START Source records
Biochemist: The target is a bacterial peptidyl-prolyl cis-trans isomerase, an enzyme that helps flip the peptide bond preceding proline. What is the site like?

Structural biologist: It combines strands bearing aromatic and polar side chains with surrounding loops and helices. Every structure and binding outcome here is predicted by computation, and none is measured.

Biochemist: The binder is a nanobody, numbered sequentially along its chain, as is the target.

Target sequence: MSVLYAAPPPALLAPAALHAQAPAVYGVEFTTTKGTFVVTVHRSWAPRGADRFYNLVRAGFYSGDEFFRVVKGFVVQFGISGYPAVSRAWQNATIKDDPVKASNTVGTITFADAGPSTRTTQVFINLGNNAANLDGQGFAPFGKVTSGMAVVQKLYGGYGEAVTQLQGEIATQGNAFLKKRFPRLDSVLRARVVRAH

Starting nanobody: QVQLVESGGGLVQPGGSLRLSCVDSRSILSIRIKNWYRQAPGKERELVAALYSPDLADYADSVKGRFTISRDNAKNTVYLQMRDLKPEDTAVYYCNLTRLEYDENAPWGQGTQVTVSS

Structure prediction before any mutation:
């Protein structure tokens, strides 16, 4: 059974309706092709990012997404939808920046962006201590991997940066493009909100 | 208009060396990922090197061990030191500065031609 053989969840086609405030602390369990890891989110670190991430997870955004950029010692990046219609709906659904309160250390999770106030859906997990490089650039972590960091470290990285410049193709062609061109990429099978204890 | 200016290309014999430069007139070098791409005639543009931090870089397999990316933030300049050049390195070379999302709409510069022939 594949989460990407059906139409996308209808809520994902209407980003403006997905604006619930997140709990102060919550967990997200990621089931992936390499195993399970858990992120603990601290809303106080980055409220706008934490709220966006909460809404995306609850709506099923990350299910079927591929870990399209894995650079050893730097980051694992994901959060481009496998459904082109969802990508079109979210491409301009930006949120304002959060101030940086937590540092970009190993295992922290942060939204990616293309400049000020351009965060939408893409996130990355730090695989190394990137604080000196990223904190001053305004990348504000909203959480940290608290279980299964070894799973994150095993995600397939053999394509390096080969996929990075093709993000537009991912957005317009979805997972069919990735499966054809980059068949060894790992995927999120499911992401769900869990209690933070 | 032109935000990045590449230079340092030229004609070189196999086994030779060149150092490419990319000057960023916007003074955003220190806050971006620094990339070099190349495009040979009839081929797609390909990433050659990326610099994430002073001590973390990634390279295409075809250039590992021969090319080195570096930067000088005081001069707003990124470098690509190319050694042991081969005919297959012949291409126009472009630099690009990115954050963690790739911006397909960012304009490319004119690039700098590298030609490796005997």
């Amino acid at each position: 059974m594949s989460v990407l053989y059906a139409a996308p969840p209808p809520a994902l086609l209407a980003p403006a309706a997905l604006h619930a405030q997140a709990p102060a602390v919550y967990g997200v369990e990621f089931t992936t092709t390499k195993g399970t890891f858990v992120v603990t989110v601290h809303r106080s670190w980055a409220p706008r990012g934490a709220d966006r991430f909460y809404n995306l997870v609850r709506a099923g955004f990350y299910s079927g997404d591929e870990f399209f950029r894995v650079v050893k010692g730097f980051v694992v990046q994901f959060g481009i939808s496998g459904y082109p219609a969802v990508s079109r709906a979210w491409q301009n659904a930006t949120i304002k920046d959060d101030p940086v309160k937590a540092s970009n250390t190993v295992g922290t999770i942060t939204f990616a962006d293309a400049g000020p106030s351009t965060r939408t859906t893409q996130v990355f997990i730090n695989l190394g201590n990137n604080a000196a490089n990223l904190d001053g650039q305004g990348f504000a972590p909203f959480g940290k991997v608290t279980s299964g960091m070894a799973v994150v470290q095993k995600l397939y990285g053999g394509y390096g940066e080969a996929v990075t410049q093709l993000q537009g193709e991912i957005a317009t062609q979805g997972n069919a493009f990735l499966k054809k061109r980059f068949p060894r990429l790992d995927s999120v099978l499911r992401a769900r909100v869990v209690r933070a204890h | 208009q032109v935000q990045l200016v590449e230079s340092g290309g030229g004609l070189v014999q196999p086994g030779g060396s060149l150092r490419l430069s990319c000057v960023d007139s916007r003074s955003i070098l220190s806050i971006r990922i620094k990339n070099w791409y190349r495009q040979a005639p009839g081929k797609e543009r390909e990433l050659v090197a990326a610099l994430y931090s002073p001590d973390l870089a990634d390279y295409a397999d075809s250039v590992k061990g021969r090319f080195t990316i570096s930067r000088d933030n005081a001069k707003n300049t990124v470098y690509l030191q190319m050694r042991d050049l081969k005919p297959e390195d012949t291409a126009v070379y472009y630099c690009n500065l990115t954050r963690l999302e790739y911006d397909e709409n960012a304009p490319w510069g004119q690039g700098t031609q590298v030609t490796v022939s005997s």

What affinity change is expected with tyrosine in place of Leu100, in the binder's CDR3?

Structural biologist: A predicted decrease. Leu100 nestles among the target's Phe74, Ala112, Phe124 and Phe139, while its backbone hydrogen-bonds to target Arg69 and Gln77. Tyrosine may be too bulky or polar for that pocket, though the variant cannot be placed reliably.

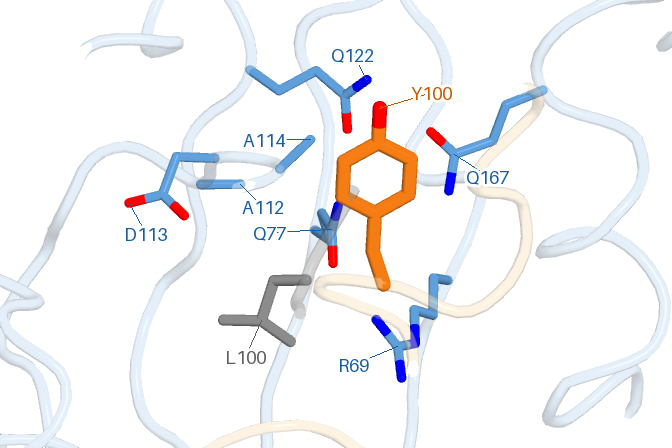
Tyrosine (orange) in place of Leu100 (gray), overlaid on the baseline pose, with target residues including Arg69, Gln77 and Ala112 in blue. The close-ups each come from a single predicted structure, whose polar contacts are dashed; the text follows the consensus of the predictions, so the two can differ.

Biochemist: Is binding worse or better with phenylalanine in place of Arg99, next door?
END Source records
— Problem to work on —
Among the lines above, find those containing the word "biologist" and copy each.

— Written answer —
Structural biologist: It combines strands bearing aromatic and polar side chains with surrounding loops and helices. Every structure and binding outcome here is predicted by computation, and none is measured.
Structural biologist: A predicted decrease. Leu100 nestles among the target's Phe74, Ala112, Phe124 and Phe139, while its backbone hydrogen-bonds to target Arg69 and Gln77. Tyrosine may be too bulky or polar for that pocket, though the variant cannot be placed reliably.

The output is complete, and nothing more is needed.